Мы выпили по второй и спустились за багажом. Я гордился тем, что иду с Минди. Она ходила со стилем. Столько женщин с хорошими телами ползает, как навьюченные каракатицы. Минди текла.
Все это чересчур хорошо, не мог не думать я. Так просто не бывает.
Приехав ко мне, Минди приняла ванну и переоделась. Вышла в легком голубом платьице. Еще она изменила прическу – самую малость. Мы сидели вместе на тахте, с водкой и водочным коктейлем.
– Ну, – сказал я, – мне по-прежнему страшновато. Я сейчас немного напьюсь.
– А у вас – точно так, как я себе представляла, – сказала она.
Она смотрела на меня и улыбалась. Я протянул руку и, коснувшись ее затылка, чуть-чуть придвинул к себе и слегка поцеловал.
Зазвонил телефон. Лидия.
– Что ты делаешь?
– Я с другом.
– Это баба, не так ли?
– Лидия, между нами все кончено, – сказал я. – Ты сама это знаешь.
– ЭТО БАБА, НЕ ТАК ЛИ?
– Да.
– Ну, хорошо.
– Хорошо. До свиданья.
– До свиданья, – сказала она.
Голос Лидии внезапно успокоился. Мне получшело. Ее неистовство пугало меня. Она вечно утверждала, что ревнивый – я, и я в самом деле частенько ревновал, но, когда видел, что все идет вперекос, мне становилось противно, и я отваливал. Лидия была не такой. Она давала сдачи. Она была Главной Заводилой в Игре Насилия.
Но теперь по голосу я понял, что она сдалась. Водился за ней такой тон.
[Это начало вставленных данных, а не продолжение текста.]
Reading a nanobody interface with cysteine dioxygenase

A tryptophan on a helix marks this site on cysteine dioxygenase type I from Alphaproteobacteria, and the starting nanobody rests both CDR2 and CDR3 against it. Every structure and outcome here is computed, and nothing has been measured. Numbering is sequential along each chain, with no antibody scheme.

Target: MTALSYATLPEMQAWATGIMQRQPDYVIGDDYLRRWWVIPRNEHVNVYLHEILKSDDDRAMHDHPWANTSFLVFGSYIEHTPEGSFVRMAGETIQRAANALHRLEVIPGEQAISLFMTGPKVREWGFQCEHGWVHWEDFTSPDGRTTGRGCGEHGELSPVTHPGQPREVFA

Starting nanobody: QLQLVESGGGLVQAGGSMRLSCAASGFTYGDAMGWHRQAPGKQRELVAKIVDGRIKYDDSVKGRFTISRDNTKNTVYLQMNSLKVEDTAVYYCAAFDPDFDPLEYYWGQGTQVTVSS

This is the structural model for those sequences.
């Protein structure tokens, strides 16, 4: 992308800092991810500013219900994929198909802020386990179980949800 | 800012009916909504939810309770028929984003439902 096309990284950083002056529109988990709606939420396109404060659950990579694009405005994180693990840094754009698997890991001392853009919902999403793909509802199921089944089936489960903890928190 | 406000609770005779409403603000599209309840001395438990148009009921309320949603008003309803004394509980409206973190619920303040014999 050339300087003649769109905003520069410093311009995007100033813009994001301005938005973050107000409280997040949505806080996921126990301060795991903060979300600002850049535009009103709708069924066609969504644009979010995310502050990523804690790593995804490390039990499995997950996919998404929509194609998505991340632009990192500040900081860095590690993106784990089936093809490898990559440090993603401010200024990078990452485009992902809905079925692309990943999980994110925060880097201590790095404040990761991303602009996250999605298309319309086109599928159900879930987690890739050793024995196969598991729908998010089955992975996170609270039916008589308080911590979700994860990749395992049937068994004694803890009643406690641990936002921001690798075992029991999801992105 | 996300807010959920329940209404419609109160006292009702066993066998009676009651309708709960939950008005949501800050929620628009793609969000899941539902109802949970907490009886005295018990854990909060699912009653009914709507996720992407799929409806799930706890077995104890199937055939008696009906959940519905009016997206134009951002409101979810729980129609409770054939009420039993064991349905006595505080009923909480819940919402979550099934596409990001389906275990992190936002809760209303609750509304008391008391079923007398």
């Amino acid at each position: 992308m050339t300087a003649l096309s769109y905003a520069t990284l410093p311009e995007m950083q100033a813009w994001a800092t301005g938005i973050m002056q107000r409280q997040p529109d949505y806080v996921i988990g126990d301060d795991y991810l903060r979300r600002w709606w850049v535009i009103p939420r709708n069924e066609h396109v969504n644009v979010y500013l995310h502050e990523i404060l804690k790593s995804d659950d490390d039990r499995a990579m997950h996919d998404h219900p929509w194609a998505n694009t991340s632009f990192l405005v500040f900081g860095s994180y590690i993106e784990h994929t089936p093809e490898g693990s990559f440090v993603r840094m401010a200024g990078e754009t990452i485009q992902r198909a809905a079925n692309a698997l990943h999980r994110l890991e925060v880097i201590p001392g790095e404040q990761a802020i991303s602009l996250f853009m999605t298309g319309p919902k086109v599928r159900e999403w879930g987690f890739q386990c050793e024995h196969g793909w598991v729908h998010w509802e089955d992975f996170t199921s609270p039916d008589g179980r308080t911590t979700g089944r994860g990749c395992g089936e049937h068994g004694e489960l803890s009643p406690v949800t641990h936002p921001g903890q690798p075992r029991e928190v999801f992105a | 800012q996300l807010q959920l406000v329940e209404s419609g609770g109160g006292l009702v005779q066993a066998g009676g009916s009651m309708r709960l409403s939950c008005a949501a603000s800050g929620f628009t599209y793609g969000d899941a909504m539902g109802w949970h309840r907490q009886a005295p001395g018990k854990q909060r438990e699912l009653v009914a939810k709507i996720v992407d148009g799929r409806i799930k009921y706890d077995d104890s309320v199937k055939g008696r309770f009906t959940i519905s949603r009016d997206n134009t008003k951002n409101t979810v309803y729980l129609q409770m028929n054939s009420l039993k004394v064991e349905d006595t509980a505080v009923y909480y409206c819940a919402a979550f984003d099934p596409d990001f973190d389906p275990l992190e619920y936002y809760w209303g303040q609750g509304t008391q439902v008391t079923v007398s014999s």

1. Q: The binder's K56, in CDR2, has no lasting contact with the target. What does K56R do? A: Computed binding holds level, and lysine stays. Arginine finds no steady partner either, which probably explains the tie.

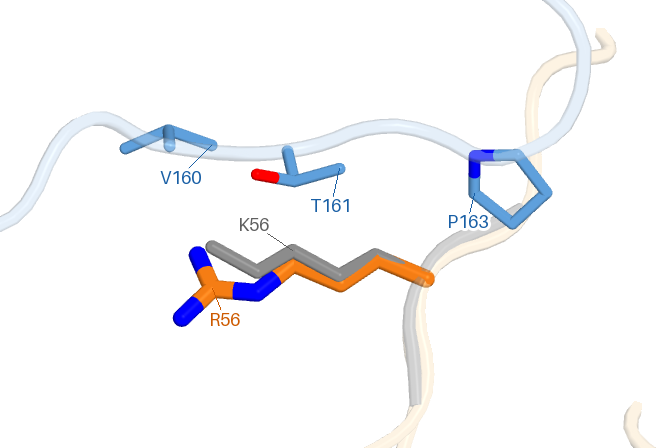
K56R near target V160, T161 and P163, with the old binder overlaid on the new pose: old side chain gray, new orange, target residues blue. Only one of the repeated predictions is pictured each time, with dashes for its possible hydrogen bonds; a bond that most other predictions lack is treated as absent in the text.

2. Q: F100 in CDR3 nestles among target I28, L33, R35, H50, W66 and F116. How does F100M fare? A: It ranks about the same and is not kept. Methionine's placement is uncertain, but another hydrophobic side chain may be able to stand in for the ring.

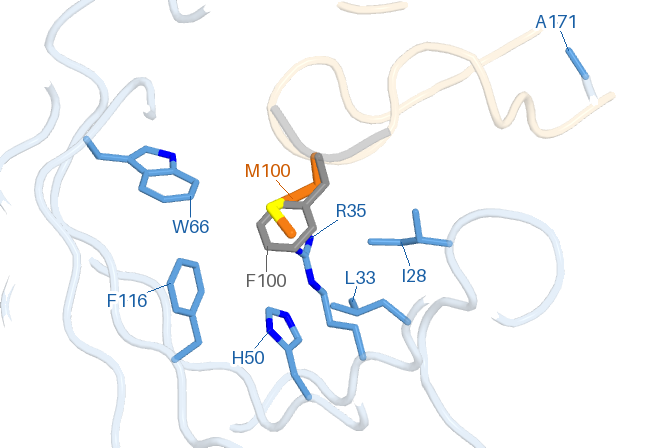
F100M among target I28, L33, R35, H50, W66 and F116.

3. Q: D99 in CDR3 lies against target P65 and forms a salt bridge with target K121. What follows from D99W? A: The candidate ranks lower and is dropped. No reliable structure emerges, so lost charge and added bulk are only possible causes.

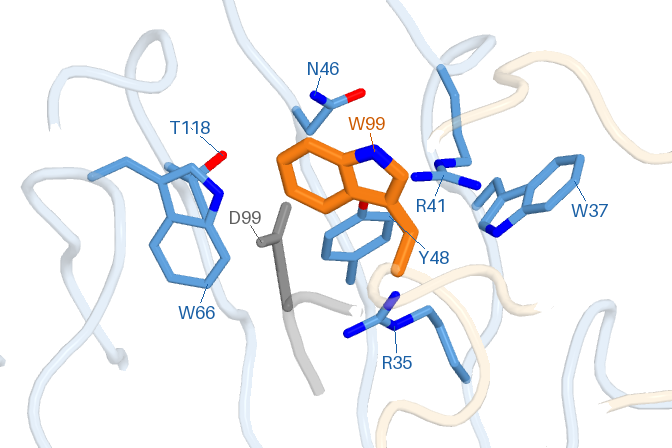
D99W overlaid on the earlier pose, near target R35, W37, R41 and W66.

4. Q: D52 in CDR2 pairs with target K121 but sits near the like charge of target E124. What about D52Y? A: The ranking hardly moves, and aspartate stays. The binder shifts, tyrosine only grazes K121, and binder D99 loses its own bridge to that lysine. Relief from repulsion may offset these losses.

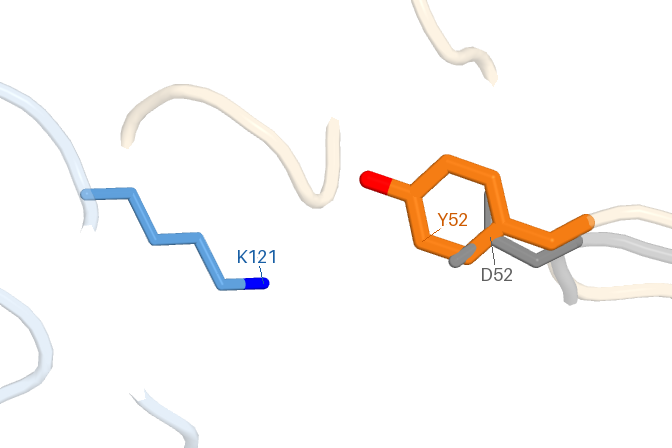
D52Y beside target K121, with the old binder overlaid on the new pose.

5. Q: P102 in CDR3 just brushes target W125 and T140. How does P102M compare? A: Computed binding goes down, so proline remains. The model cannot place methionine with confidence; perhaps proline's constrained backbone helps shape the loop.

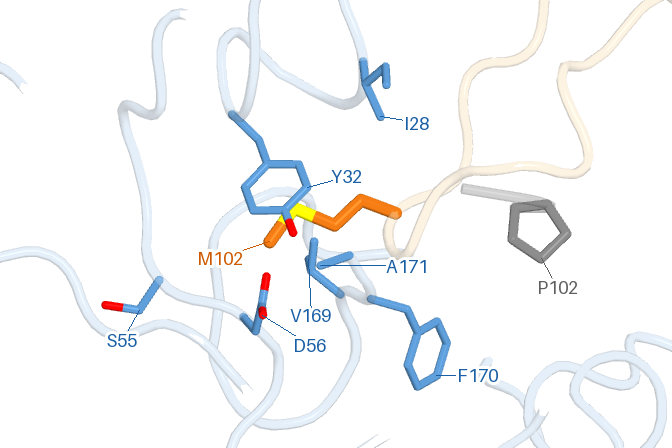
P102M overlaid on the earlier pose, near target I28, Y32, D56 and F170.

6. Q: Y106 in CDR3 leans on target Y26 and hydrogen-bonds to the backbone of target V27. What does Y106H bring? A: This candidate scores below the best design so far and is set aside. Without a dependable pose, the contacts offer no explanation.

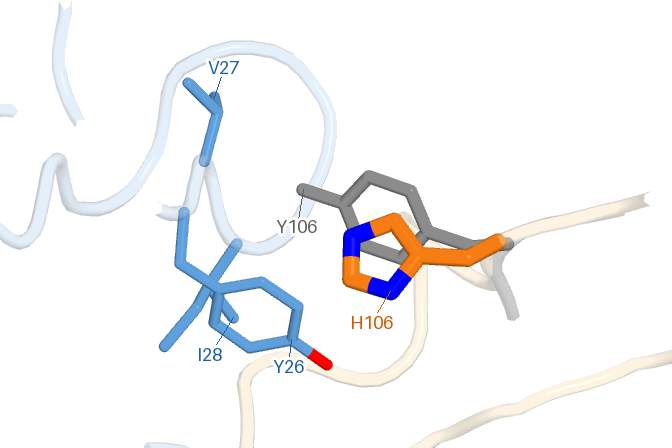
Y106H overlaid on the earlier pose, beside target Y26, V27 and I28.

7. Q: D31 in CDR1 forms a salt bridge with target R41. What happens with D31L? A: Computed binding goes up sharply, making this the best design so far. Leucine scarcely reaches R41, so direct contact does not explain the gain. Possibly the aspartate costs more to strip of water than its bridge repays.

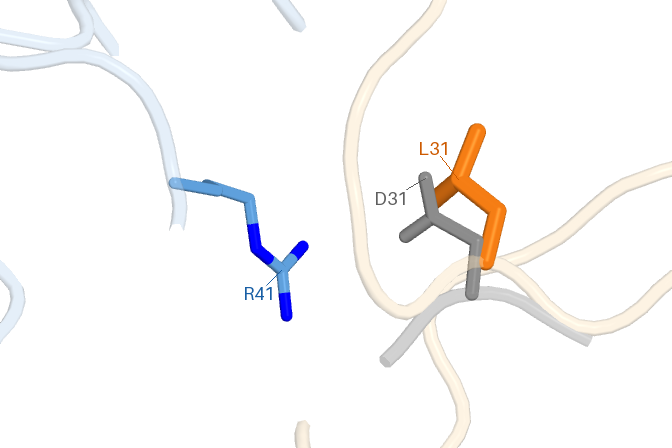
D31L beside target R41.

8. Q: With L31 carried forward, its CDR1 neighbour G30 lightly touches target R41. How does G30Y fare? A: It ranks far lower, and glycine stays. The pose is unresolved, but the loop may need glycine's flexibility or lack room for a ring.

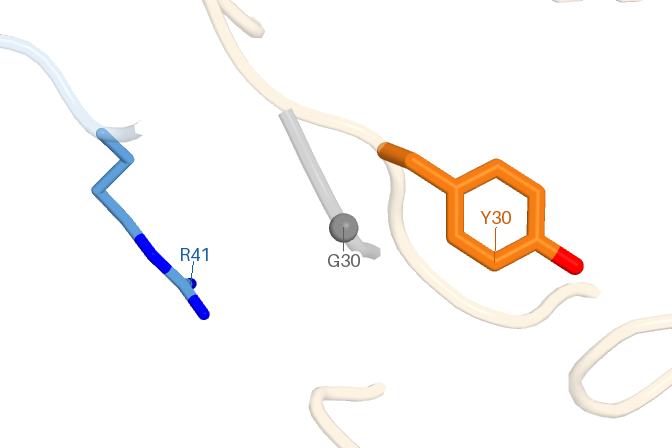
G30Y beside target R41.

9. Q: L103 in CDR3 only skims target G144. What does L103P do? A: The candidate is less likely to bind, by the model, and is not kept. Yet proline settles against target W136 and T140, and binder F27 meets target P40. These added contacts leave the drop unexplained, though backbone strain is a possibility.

– Это была моя бывшая, – сказал я Минди.
– Все кончено?
– Да.
– Она вас до сих пор любит?
– Думаю, да.
– Тогда не кончено.
– Кончено.
– Мне остаться?
– Конечно. Прошу вас.
– Вы не просто мной пользуетесь? Я читала ваши любовные стихи… к Лидии.
– Я был влюблен. И я вас не использую.
Минди прижалась ко мне всем телом и поцеловала меня. Долгий поцелуй. Хуй у меня поднялся. В последнее время я принимал много витамина Е. У меня по части секса свои соображения. Я постоянно был на взводе и продолжительно дрочил. Я занимался с Лидией любовью, затем возвращался к себе и утром мастурбировал. Мысль, будто секс – это запретно, возбуждала меня сверх всякой меры. Так, словно один зверь ножом до смерти пугает другого.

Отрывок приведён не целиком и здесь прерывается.